Ganser A, Ottmann O G, Schulz G, Hoelzer D
Dept. of Hematology, University of Frankfurt, FRG.
Onkologie. 1989 Feb;12(1):13-5. doi: 10.1159/000216589.
In a pilot study, five patients with myelodysplastic syndromes with an excess of blast cells were treated with a combination of recombinant human granulocyte-macrophage colony-stimulating factor (rhGM-CSF) and low-dose cytosine-arabinoside (ara-C) in an attempt to selectively kill the leukemic blast cells and thereby to restore normal hemopoiesis. The treatment schedule consisted of three 14-day-cycles of 250 micrograms/m2 rhGM-CSF and 20 mg/m2 ara-C given daily s.c. with four-week treatment-free intervals. In all four evaluable patients the percentage of bone marrow blast cells decreased significantly with an increase in the mature myeloid cells but without bone marrow aplasia. Toxic side effects attributable to the drugs were minor with fever, mild bone pain, erythema and itching at the site of subcutaneous injection of rhGM-CSF. In conclusion, the combined therapy of rhGM-CSF and low-dose ara-C appears to be effective in the short-term control of the leukemic cell population.

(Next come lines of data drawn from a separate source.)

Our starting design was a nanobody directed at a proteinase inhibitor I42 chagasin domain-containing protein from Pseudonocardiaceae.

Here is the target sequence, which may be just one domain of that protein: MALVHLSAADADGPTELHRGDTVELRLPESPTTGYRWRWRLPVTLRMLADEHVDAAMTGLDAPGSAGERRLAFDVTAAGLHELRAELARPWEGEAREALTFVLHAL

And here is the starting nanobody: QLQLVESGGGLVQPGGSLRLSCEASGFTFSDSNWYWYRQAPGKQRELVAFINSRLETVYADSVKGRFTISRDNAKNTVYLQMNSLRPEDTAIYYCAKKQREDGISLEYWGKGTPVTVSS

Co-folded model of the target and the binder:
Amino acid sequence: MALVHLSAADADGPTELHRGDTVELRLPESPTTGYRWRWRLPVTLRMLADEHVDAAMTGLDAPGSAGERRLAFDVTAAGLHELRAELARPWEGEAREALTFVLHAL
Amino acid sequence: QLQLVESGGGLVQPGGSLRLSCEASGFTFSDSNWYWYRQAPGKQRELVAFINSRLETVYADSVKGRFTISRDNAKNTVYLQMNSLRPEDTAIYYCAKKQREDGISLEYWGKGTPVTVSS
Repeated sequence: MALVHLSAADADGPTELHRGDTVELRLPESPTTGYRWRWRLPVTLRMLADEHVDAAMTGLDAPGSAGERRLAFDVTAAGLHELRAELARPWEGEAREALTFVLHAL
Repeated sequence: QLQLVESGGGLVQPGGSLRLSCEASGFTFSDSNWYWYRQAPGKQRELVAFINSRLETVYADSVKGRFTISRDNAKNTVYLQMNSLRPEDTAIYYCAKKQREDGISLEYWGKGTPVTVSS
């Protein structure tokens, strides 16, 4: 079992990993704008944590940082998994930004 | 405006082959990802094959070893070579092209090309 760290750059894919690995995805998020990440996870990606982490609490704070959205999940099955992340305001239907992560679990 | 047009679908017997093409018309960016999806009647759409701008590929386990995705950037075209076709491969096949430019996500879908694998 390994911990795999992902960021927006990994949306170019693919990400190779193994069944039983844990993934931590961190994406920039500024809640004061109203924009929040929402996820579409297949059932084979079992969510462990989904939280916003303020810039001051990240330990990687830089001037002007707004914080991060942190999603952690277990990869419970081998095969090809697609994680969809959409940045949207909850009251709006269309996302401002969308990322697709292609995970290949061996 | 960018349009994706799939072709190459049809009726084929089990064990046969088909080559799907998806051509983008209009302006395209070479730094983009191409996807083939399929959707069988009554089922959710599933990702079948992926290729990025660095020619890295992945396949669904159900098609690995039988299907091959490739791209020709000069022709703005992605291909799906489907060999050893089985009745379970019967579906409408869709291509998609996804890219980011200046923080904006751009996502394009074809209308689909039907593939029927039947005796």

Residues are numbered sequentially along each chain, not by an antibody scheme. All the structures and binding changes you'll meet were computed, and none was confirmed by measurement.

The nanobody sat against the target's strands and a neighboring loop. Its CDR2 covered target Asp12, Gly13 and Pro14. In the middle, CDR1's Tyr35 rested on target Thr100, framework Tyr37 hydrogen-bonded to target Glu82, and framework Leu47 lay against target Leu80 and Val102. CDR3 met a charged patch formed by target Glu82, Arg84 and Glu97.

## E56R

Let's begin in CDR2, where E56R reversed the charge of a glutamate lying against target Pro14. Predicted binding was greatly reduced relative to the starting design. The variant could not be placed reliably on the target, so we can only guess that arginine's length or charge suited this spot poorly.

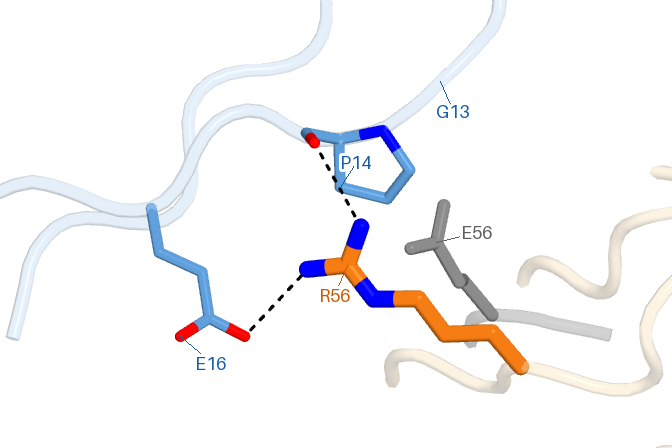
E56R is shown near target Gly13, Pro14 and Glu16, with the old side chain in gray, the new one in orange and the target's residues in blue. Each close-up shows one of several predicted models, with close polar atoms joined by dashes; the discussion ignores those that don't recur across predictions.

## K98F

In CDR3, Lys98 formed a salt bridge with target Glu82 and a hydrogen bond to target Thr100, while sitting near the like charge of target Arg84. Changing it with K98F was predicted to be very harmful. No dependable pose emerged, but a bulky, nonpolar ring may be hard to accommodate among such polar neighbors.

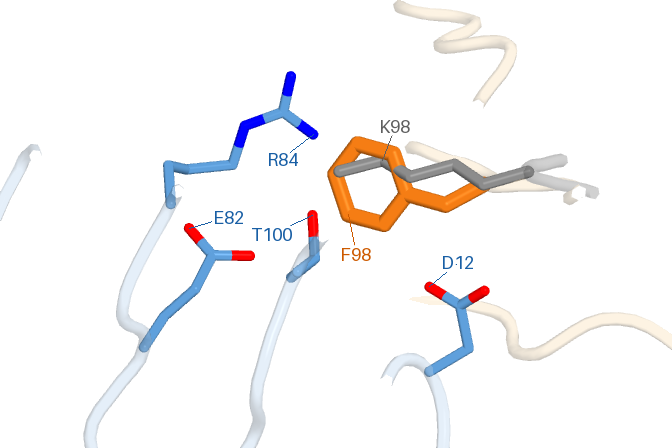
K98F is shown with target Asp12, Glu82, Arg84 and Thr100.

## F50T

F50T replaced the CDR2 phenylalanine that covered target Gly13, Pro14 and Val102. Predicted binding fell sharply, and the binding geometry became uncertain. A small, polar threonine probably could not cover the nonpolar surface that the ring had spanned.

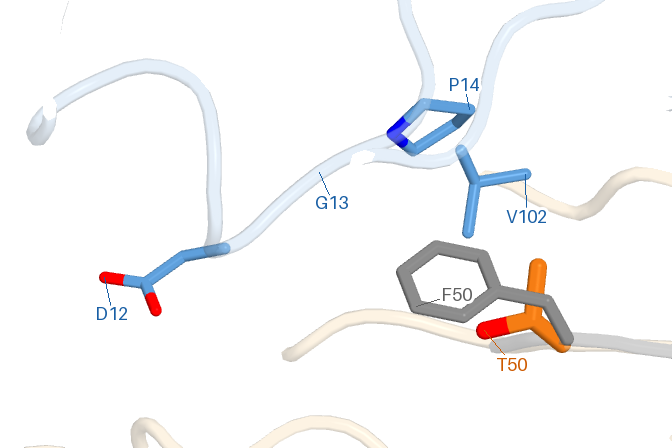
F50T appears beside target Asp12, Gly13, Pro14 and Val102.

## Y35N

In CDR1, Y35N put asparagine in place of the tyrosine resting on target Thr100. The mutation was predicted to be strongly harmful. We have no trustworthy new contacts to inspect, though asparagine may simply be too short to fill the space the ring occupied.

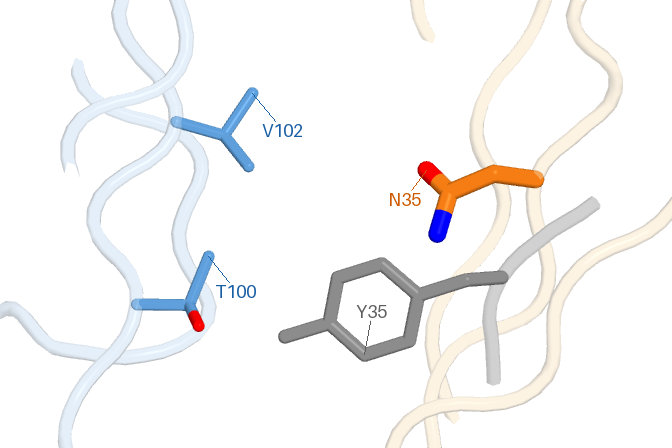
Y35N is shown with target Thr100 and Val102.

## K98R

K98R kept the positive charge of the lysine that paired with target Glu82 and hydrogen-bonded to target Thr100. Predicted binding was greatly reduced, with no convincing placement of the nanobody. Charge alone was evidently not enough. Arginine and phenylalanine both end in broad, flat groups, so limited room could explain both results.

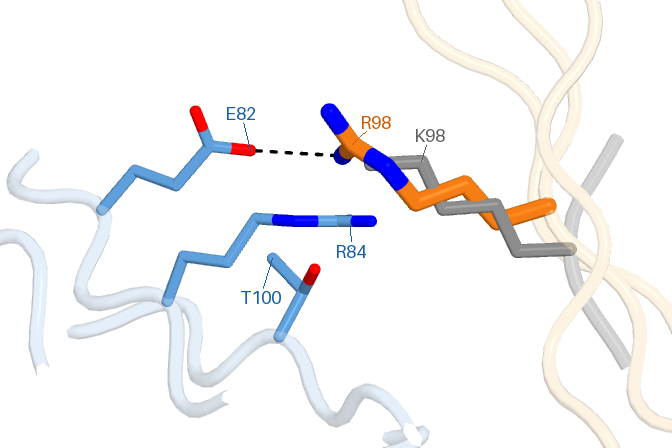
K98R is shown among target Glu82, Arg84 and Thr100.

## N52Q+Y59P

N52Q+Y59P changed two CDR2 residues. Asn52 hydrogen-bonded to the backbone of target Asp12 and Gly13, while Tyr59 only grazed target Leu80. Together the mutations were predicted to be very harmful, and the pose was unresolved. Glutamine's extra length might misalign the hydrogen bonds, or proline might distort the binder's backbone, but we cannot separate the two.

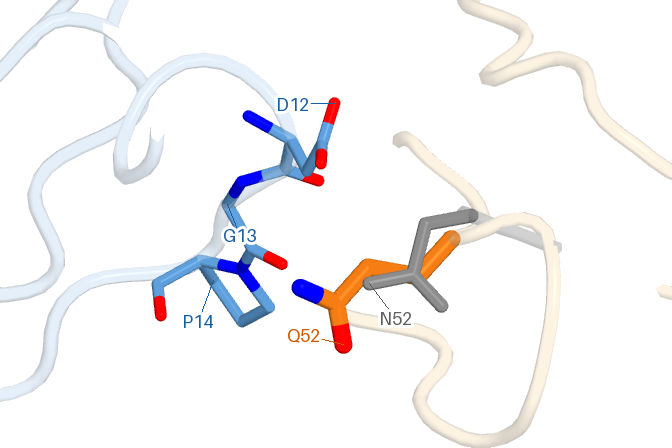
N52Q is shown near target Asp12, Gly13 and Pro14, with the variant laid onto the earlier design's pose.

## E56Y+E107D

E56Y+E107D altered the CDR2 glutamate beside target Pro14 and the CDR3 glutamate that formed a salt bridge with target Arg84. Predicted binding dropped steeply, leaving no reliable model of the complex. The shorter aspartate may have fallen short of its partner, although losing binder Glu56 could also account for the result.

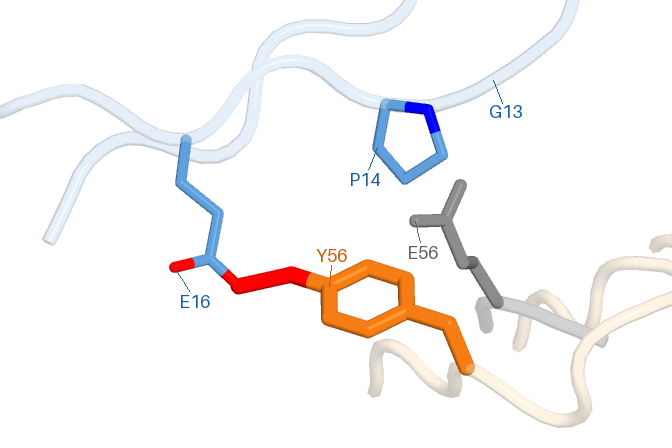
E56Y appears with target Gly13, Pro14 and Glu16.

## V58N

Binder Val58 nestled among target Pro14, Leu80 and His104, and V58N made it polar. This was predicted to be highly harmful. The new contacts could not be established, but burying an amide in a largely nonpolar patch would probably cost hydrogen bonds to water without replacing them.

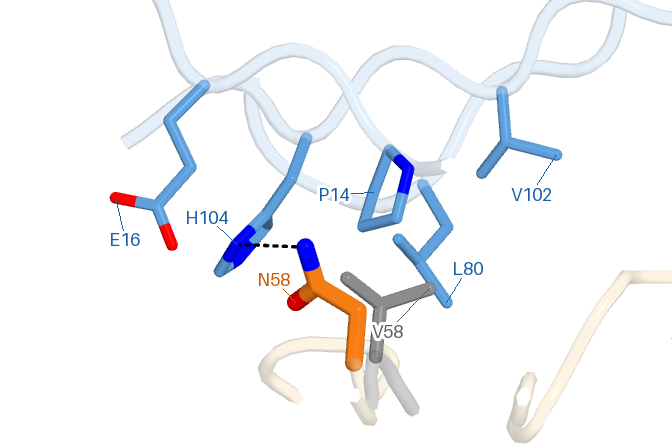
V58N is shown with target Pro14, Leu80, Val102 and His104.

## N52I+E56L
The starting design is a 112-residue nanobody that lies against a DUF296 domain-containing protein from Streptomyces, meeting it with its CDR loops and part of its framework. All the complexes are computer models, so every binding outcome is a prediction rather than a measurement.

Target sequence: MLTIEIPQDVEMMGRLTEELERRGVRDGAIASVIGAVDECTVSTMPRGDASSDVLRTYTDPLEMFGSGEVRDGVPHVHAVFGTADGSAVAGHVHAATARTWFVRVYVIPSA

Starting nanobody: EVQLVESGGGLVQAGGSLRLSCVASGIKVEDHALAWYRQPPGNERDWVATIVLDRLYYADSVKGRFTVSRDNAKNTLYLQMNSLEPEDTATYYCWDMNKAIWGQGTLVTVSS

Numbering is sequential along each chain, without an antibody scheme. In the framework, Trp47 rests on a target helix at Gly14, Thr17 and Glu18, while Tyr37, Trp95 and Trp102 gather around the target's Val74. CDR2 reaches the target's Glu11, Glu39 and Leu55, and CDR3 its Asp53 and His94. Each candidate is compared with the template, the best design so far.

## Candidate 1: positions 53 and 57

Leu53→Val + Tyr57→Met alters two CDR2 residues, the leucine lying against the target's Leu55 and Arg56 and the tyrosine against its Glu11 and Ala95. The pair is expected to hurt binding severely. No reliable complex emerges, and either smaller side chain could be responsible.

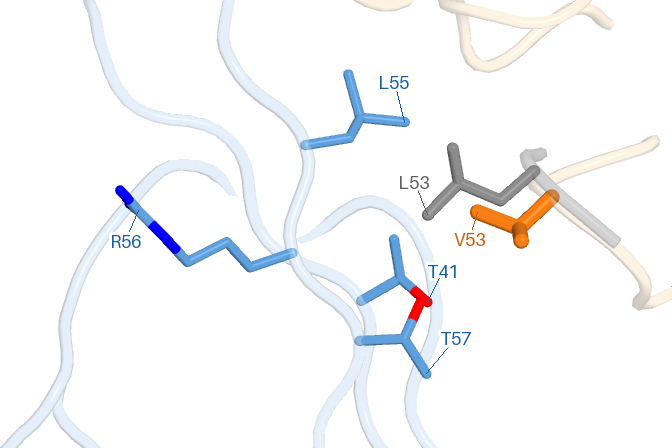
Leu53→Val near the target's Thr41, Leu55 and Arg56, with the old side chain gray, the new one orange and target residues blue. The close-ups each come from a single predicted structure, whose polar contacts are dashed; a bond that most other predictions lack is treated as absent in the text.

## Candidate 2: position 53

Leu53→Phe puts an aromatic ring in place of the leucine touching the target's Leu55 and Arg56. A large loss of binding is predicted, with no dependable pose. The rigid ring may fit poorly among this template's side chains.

在一项初步研究中,对5例原始细胞增多的骨髓增生异常综合征患者,采用重组人粒细胞-巨噬细胞集落刺激因子(rhGM-CSF)与小剂量阿糖胞苷(ara-C)联合治疗,试图选择性地杀伤白血病原始细胞,从而恢复正常造血。治疗方案包括三个14天周期,每天皮下注射250μg/m² rhGM-CSF和20mg/m² ara-C,治疗间隔为四周。在所有4例可评估的患者中,骨髓原始细胞百分比显著下降,成熟髓系细胞增加,但未出现骨髓再生障碍。药物所致的毒性副作用较小,表现为发热、轻度骨痛、rhGM-CSF皮下注射部位出现红斑和瘙痒。总之,rhGM-CSF与小剂量ara-C联合治疗似乎对白血病细胞群的短期控制有效。